### Activity
Among the entries below, extract exactly the lines that run from the one with "Analyst: No, predicted binding falls" through the one with "Y33E beside target", both ends included.
··· Given records ···
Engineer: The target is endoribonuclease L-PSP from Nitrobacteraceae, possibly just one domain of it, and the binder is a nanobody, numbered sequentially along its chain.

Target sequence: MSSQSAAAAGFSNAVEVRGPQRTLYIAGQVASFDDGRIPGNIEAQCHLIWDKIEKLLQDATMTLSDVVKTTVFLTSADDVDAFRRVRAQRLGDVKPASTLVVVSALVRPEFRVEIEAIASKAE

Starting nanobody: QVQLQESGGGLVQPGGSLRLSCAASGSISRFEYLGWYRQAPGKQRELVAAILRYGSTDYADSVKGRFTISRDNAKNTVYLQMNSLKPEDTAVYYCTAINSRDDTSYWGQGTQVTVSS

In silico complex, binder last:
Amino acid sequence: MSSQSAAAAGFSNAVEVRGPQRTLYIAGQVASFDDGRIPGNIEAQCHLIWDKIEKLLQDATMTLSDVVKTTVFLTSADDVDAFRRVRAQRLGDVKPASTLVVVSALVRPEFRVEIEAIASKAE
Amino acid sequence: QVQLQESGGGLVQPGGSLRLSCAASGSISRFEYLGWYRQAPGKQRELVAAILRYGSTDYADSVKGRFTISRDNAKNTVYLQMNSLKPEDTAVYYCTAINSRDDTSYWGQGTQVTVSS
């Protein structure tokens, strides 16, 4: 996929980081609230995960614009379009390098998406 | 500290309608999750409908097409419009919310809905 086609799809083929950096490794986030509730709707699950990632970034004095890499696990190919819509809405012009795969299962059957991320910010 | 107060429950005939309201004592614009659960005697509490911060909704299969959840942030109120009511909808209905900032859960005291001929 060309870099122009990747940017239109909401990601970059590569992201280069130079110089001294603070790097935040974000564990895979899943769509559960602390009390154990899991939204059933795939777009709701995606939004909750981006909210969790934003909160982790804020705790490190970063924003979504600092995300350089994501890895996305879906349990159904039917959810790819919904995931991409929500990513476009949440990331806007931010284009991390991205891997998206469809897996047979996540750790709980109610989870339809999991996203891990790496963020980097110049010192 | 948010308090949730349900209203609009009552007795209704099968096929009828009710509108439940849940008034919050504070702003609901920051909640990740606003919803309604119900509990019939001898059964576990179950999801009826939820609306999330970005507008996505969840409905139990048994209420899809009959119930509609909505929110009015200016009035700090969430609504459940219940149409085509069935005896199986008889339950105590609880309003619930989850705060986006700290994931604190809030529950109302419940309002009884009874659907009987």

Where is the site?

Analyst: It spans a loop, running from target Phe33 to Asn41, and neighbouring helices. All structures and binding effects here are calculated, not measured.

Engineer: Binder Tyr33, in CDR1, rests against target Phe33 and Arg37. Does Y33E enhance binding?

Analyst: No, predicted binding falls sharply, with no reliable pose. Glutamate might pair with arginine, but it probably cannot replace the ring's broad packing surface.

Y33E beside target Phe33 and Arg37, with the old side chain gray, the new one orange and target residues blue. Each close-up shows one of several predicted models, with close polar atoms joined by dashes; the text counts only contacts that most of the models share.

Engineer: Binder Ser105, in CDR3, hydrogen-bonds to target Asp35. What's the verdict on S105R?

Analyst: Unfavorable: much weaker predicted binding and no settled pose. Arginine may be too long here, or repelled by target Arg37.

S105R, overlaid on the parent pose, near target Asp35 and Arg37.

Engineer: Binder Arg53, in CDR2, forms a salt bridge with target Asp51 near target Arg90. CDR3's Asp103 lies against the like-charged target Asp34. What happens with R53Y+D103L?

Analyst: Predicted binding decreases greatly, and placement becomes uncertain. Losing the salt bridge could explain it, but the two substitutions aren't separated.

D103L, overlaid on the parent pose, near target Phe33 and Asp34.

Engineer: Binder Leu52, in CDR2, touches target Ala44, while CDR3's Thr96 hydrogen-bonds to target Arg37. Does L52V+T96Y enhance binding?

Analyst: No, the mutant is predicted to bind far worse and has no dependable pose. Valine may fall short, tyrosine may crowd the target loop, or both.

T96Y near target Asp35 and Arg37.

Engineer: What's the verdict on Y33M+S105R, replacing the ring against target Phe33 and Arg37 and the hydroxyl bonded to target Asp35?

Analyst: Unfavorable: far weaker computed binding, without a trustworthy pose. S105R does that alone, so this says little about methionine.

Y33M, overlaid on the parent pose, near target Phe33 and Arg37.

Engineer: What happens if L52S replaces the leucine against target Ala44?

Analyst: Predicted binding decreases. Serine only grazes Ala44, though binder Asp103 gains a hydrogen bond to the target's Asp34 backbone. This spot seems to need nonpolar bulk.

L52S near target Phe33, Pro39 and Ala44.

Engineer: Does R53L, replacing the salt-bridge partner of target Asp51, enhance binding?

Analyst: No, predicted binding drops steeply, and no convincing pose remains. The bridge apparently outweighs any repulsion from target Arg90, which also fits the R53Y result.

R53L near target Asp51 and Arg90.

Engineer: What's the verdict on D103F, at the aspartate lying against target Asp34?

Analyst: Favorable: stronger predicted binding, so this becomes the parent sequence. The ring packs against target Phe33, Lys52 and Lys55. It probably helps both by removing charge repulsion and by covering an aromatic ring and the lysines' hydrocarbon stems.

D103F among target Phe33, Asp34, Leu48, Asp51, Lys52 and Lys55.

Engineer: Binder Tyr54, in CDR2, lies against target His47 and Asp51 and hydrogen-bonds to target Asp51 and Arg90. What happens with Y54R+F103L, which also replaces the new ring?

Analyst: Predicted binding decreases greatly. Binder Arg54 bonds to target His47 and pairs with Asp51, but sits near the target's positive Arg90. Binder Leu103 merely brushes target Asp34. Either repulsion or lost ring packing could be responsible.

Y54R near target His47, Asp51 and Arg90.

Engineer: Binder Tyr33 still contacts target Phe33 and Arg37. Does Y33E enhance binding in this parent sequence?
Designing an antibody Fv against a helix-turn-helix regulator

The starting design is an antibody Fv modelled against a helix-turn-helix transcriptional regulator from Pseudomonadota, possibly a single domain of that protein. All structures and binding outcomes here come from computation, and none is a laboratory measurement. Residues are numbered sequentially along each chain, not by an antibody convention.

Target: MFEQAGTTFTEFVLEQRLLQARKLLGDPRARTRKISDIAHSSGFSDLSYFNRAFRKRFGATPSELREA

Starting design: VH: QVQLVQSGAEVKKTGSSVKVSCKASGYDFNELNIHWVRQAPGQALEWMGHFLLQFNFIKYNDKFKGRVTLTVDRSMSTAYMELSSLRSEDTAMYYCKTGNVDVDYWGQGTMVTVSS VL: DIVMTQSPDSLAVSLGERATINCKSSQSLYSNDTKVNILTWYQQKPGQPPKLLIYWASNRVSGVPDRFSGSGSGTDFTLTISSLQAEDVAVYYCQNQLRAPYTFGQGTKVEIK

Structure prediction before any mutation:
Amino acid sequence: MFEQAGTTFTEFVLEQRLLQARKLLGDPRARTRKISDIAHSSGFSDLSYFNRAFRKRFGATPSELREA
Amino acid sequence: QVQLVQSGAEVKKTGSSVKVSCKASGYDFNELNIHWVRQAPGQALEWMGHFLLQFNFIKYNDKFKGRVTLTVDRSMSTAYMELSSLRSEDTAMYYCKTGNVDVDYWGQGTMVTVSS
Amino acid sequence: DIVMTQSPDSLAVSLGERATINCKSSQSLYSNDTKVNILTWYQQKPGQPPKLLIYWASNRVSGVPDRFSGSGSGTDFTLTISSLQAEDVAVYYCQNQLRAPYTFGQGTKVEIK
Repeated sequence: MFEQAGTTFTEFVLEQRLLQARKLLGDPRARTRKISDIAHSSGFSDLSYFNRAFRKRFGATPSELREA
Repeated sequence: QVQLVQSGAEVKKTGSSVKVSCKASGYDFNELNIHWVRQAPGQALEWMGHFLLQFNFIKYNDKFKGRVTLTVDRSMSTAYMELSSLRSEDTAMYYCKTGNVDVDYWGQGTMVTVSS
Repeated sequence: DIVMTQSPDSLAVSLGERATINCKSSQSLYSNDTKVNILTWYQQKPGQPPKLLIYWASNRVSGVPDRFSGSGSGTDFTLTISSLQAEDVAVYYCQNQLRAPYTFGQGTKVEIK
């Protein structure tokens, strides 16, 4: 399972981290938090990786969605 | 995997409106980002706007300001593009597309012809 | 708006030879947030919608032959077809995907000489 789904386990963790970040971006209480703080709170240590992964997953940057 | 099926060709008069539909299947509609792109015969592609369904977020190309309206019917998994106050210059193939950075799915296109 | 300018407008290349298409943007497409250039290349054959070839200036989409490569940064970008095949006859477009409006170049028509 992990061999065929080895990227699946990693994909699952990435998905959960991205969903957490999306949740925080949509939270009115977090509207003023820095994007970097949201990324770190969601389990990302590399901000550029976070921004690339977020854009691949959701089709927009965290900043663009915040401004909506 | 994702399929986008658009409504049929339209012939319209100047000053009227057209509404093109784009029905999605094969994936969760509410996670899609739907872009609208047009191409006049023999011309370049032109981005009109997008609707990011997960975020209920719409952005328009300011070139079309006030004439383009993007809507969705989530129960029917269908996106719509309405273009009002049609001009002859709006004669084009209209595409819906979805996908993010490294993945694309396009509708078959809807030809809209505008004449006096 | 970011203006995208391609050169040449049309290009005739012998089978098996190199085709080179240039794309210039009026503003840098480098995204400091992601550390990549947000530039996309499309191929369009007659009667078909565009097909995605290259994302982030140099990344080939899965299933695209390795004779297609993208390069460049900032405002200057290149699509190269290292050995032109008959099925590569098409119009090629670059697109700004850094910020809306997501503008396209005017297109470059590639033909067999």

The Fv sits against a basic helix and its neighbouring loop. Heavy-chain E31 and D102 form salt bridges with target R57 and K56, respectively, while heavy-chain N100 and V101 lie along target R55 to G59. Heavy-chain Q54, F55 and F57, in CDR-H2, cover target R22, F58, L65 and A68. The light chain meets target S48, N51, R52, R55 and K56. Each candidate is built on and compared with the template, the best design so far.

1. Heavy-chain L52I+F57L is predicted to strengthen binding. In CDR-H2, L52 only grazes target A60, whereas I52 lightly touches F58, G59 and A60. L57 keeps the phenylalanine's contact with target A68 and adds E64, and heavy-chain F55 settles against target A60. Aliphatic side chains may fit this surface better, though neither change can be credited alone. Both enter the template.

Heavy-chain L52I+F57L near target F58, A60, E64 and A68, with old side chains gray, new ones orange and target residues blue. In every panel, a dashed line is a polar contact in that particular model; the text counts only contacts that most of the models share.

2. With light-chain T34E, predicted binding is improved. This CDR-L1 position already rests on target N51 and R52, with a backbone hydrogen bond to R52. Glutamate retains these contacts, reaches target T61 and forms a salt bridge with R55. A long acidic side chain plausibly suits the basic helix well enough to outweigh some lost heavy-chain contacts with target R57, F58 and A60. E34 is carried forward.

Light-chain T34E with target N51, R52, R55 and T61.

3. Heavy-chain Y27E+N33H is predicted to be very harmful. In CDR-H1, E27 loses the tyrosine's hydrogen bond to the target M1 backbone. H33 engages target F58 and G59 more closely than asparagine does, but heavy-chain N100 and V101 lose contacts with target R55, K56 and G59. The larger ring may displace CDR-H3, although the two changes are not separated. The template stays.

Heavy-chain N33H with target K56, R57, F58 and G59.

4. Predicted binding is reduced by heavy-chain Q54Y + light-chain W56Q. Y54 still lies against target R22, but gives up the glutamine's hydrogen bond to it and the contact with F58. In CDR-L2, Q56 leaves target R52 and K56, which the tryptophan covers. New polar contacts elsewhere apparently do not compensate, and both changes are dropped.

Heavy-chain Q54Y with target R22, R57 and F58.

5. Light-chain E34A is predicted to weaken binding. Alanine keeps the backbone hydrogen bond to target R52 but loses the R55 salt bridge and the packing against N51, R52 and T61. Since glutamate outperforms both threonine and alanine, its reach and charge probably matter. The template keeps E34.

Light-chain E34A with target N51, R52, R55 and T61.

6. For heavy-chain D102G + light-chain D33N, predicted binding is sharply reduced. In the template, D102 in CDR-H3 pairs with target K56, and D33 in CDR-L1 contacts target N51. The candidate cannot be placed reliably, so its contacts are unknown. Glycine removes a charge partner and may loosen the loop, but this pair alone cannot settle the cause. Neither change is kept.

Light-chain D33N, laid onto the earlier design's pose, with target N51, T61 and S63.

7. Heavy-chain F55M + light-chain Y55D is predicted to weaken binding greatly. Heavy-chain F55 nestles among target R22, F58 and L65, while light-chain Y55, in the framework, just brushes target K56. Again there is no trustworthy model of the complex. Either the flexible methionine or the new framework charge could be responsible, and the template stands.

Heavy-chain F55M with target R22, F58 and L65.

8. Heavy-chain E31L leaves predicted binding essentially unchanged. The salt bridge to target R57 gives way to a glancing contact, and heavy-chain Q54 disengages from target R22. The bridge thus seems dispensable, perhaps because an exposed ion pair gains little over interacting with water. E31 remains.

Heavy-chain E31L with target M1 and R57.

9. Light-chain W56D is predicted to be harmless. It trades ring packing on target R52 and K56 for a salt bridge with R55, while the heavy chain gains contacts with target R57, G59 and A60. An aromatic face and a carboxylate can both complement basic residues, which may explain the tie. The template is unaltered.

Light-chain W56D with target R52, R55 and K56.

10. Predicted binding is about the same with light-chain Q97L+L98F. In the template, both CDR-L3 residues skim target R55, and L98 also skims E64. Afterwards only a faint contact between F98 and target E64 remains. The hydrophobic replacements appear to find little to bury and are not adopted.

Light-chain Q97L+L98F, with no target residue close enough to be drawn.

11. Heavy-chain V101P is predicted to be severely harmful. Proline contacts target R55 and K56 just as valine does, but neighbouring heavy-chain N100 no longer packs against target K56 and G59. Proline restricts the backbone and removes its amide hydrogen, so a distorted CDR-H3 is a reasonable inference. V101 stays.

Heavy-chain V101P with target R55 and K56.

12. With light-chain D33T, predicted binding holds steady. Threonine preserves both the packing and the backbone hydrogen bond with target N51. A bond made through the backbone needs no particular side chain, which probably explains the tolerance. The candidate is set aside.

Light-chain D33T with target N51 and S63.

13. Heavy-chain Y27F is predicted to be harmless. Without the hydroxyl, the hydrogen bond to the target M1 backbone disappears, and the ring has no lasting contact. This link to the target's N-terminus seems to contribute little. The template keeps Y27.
···
### Your response
Analyst: No, predicted binding falls sharply, with no reliable pose. Glutamate might pair with arginine, but it probably cannot replace the ring's broad packing surface.

Y33E beside target Phe33 and Arg37, with the old side chain gray, the new one orange and target residues blue. Each close-up shows one of several predicted models, with close polar atoms joined by dashes; the text counts only contacts that most of the models share.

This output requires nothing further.